**WHAT YOU ARE ASKED TO DO**
Copy exactly the lines of the data below, beginning with the line with "## Mutant 3: R16F/L24E" and ending with the line with "## Mutant 7: K10R/R49E". Pictures are to be omitted.

**DATA FOR PROCESSING**
_ _ _ _ _
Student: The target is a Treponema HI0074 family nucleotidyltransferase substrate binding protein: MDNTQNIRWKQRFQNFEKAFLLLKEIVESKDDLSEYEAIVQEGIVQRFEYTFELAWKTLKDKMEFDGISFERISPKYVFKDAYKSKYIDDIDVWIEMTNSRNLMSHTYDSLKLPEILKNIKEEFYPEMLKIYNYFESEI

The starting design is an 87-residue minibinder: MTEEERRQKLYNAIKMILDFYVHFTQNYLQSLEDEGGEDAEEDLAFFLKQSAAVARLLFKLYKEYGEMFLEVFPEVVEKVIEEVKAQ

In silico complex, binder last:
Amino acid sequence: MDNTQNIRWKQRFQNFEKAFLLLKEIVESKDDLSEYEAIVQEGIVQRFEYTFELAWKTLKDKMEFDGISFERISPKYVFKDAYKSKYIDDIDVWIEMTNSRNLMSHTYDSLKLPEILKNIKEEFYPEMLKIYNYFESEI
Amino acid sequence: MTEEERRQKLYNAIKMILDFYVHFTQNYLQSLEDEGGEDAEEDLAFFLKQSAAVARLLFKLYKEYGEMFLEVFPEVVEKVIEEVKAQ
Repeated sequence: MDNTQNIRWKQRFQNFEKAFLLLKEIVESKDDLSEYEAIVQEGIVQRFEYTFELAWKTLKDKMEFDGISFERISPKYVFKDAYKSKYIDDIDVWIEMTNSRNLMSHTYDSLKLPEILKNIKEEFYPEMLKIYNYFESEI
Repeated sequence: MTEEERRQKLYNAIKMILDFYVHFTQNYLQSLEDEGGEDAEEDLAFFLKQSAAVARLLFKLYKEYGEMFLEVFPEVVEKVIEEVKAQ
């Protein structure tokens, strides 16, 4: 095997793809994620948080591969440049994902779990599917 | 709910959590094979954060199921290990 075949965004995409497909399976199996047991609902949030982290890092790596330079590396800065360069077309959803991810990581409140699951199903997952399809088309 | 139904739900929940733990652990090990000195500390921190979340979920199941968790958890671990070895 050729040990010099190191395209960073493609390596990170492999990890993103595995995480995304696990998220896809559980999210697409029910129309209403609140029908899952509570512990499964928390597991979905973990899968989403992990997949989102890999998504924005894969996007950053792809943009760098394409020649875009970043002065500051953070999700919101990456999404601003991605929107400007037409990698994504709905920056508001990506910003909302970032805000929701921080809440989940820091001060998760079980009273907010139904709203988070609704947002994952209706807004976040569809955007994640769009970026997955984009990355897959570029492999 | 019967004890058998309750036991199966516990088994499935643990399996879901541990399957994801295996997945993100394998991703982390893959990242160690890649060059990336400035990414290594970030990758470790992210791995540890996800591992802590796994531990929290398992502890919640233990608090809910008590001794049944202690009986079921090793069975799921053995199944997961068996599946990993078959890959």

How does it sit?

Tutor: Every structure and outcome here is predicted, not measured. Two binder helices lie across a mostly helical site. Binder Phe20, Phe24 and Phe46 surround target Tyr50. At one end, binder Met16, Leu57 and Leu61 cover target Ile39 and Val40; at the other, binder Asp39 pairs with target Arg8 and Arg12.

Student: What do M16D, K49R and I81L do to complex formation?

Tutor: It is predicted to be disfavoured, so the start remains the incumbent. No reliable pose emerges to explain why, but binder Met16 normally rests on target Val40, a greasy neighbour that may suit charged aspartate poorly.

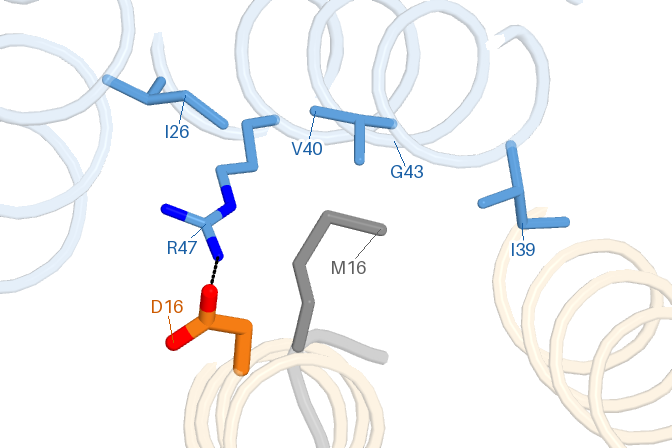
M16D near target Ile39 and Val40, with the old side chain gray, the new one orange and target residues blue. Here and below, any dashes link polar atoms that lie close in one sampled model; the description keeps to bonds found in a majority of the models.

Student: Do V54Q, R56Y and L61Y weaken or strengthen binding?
_ _ _ _ _
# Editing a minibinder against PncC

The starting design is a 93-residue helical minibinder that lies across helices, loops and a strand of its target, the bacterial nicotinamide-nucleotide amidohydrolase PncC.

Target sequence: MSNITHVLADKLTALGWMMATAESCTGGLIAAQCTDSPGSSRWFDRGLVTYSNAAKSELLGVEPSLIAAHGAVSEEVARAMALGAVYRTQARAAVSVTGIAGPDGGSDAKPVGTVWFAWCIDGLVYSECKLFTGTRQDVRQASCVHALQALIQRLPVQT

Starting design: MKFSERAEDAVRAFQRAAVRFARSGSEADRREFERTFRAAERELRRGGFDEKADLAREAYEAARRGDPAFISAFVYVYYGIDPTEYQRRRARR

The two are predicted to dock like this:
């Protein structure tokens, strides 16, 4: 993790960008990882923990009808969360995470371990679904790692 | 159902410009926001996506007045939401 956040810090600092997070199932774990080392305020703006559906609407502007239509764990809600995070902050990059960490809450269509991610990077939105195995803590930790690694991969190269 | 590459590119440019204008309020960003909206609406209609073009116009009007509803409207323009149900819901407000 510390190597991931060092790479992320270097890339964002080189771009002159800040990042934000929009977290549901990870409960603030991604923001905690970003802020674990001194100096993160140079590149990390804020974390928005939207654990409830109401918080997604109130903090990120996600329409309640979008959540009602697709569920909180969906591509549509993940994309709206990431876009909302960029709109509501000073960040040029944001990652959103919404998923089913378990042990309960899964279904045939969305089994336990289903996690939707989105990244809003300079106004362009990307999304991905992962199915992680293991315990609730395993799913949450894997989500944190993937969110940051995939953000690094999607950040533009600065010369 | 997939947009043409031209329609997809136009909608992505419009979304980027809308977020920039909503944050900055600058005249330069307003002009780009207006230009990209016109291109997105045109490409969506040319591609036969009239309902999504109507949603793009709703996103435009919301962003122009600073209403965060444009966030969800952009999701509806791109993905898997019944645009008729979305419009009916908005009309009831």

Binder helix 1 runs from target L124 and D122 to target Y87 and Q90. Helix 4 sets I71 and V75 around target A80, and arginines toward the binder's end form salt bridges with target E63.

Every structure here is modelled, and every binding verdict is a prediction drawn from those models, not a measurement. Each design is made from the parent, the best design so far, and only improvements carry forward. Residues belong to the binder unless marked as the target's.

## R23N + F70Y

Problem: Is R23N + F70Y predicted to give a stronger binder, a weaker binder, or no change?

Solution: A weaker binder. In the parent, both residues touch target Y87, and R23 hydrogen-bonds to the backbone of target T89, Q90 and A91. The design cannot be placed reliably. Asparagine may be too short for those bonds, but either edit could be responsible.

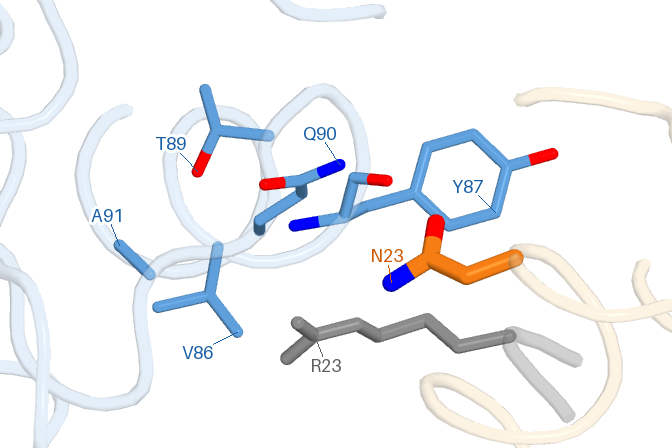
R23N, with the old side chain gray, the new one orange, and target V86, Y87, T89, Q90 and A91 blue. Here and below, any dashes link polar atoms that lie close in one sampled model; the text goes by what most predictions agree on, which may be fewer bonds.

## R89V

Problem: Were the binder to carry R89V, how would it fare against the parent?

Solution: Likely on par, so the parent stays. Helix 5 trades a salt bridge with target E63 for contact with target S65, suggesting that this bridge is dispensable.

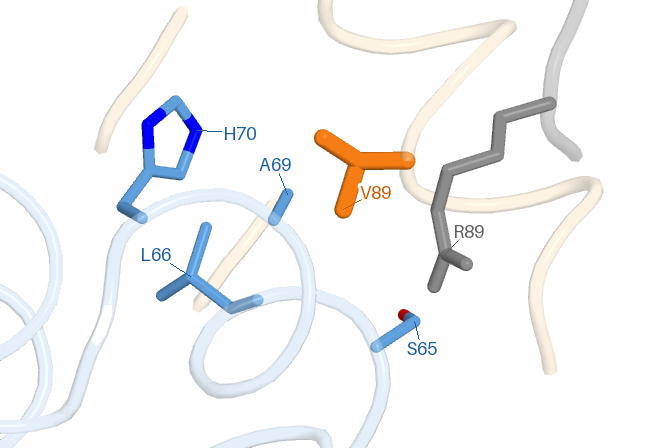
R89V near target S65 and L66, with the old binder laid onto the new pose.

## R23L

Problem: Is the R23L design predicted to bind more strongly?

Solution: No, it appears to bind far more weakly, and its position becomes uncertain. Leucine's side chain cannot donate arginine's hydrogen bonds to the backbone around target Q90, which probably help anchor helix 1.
_ _ _ _ _
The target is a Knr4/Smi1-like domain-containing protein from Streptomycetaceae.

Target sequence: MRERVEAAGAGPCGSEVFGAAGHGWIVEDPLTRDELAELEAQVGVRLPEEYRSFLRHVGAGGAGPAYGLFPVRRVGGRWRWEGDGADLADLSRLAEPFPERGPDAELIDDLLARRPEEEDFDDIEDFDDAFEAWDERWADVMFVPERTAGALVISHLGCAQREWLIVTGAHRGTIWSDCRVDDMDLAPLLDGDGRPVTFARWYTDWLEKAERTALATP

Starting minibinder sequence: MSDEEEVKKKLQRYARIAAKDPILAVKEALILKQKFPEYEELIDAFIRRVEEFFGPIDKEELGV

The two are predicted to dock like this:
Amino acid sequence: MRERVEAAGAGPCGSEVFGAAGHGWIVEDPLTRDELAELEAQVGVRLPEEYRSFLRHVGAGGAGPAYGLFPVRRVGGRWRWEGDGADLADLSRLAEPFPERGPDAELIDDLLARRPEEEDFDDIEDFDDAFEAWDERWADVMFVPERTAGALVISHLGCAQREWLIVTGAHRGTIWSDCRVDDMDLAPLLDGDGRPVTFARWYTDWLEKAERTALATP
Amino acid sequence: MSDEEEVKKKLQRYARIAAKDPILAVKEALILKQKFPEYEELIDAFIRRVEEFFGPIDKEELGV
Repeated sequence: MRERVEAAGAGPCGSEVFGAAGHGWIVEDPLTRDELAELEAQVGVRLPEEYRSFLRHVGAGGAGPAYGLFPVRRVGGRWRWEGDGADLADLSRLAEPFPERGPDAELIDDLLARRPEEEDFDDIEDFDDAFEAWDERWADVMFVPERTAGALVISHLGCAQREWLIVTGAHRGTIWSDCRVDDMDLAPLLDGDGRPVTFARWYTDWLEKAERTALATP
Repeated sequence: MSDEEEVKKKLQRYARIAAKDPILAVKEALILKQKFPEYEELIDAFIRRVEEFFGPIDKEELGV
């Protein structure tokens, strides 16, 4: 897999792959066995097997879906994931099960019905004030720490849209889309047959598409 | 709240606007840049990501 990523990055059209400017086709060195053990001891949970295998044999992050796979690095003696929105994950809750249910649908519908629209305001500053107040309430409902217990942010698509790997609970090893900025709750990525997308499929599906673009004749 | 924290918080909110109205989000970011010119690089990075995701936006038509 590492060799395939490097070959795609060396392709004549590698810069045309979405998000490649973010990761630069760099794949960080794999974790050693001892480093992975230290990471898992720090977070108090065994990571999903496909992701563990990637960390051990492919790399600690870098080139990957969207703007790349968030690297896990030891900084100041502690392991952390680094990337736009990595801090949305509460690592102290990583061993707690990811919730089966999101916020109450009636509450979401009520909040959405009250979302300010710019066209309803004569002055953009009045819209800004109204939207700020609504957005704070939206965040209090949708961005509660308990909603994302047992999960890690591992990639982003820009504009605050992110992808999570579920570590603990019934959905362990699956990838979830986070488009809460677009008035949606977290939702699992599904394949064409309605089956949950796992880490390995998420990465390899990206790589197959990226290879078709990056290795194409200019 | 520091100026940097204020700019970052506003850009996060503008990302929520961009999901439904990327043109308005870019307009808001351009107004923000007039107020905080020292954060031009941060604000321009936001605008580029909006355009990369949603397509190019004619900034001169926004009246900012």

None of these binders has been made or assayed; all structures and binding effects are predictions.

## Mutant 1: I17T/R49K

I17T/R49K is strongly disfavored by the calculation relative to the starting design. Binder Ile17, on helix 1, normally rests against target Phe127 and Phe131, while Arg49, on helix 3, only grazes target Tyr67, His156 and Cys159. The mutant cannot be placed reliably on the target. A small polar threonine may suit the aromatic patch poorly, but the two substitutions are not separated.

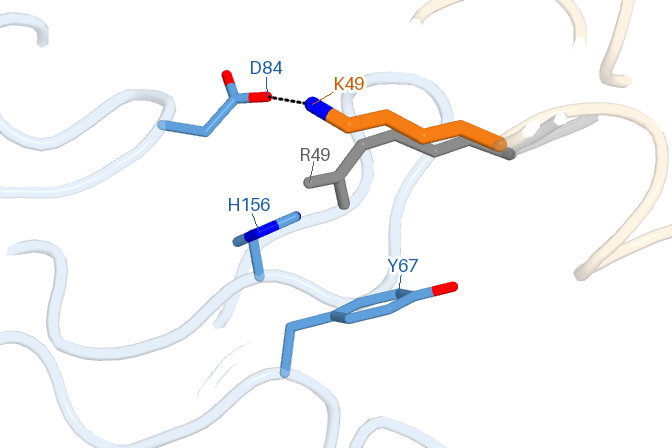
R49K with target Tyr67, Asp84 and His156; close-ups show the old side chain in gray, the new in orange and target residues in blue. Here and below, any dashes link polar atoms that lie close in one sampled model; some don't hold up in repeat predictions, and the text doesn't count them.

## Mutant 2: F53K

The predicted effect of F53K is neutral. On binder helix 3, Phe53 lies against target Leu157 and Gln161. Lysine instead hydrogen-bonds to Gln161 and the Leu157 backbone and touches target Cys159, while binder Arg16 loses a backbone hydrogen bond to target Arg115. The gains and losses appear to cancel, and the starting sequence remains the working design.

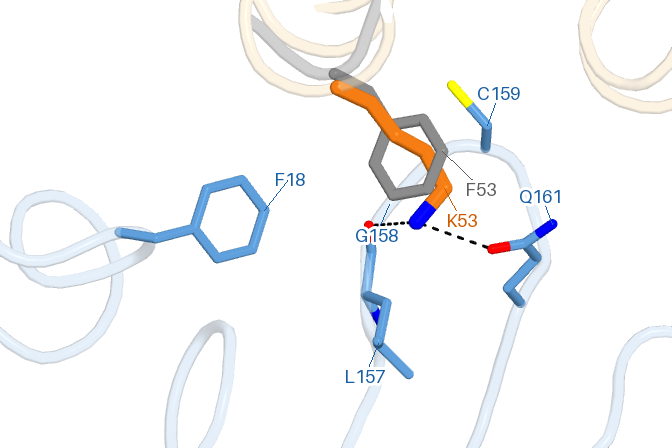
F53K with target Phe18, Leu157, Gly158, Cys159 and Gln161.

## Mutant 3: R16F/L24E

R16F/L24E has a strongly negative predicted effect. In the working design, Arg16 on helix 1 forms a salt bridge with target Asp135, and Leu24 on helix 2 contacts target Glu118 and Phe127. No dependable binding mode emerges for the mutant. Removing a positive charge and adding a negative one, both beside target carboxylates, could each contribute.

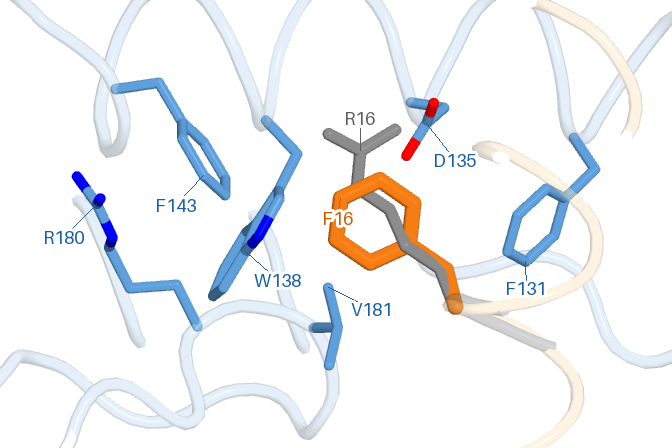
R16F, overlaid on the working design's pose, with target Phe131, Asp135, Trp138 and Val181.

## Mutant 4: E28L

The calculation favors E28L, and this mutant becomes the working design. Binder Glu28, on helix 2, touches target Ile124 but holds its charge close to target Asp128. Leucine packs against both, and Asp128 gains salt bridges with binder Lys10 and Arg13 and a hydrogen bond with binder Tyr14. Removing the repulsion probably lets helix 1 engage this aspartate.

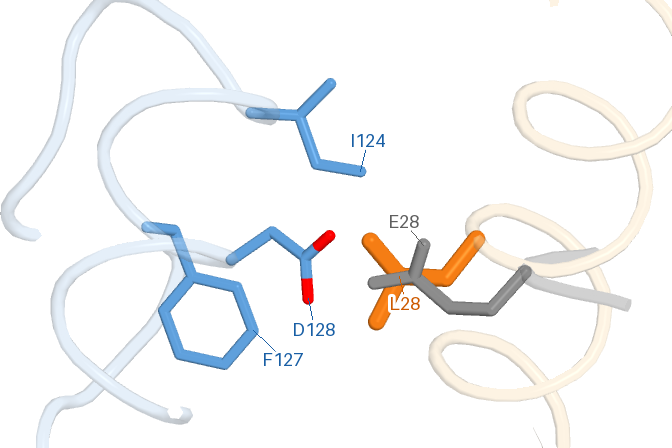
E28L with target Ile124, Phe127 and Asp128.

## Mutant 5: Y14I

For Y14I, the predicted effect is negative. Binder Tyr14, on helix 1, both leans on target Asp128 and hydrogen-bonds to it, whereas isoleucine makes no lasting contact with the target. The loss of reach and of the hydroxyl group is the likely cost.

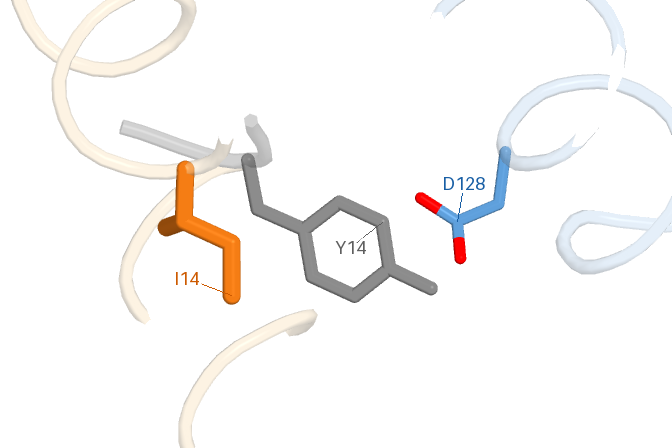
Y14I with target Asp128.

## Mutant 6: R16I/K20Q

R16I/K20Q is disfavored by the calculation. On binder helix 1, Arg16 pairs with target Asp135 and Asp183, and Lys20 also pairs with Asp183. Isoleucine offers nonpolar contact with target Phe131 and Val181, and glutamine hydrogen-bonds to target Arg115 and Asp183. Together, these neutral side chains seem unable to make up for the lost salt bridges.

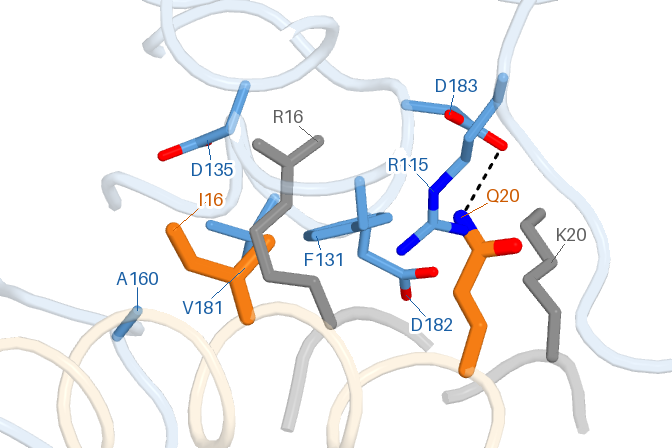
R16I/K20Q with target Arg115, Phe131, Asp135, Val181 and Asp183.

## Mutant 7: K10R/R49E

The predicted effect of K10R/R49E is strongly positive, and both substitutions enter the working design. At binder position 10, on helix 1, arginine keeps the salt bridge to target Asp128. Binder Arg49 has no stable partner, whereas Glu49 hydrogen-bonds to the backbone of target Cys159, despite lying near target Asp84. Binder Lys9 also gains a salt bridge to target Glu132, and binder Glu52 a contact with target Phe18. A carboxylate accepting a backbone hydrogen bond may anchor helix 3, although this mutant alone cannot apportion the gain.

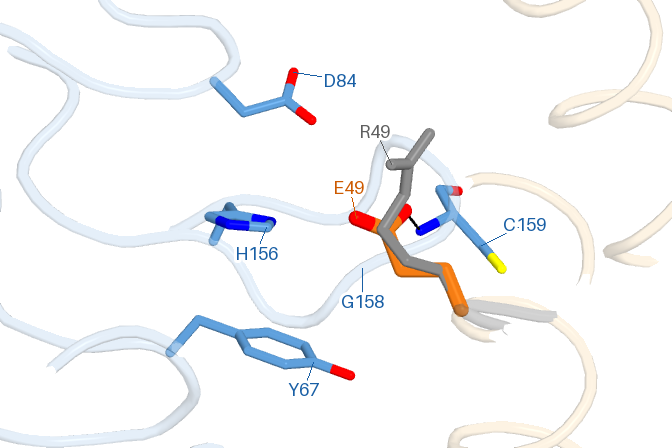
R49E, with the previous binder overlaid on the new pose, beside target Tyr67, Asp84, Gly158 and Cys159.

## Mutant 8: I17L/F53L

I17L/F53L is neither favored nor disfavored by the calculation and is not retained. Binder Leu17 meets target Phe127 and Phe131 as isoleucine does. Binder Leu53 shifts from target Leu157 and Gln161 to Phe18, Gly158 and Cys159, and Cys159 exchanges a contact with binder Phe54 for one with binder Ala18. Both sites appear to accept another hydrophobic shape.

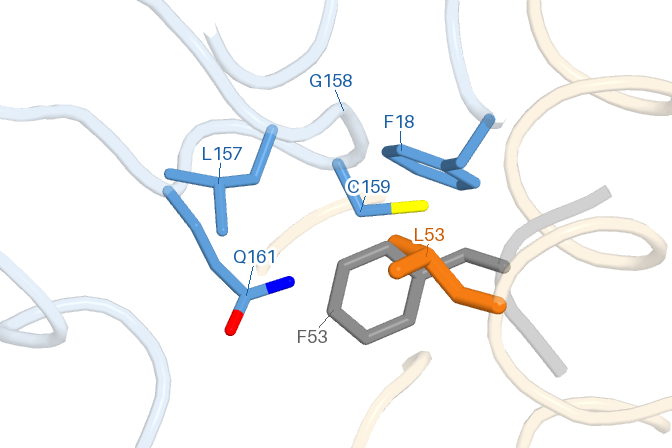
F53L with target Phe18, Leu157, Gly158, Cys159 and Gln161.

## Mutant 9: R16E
_ _ _ _ _
**RESPONSE TO THIS EXERCISE**
## Mutant 3: R16F/L24E

R16F/L24E has a strongly negative predicted effect. In the working design, Arg16 on helix 1 forms a salt bridge with target Asp135, and Leu24 on helix 2 contacts target Glu118 and Phe127. No dependable binding mode emerges for the mutant. Removing a positive charge and adding a negative one, both beside target carboxylates, could each contribute.

R16F, overlaid on the working design's pose, with target Phe131, Asp135, Trp138 and Val181.

## Mutant 4: E28L

The calculation favors E28L, and this mutant becomes the working design. Binder Glu28, on helix 2, touches target Ile124 but holds its charge close to target Asp128. Leucine packs against both, and Asp128 gains salt bridges with binder Lys10 and Arg13 and a hydrogen bond with binder Tyr14. Removing the repulsion probably lets helix 1 engage this aspartate.

E28L with target Ile124, Phe127 and Asp128.

## Mutant 5: Y14I

For Y14I, the predicted effect is negative. Binder Tyr14, on helix 1, both leans on target Asp128 and hydrogen-bonds to it, whereas isoleucine makes no lasting contact with the target. The loss of reach and of the hydroxyl group is the likely cost.

Y14I with target Asp128.

## Mutant 6: R16I/K20Q

R16I/K20Q is disfavored by the calculation. On binder helix 1, Arg16 pairs with target Asp135 and Asp183, and Lys20 also pairs with Asp183. Isoleucine offers nonpolar contact with target Phe131 and Val181, and glutamine hydrogen-bonds to target Arg115 and Asp183. Together, these neutral side chains seem unable to make up for the lost salt bridges.

R16I/K20Q with target Arg115, Phe131, Asp135, Val181 and Asp183.

## Mutant 7: K10R/R49E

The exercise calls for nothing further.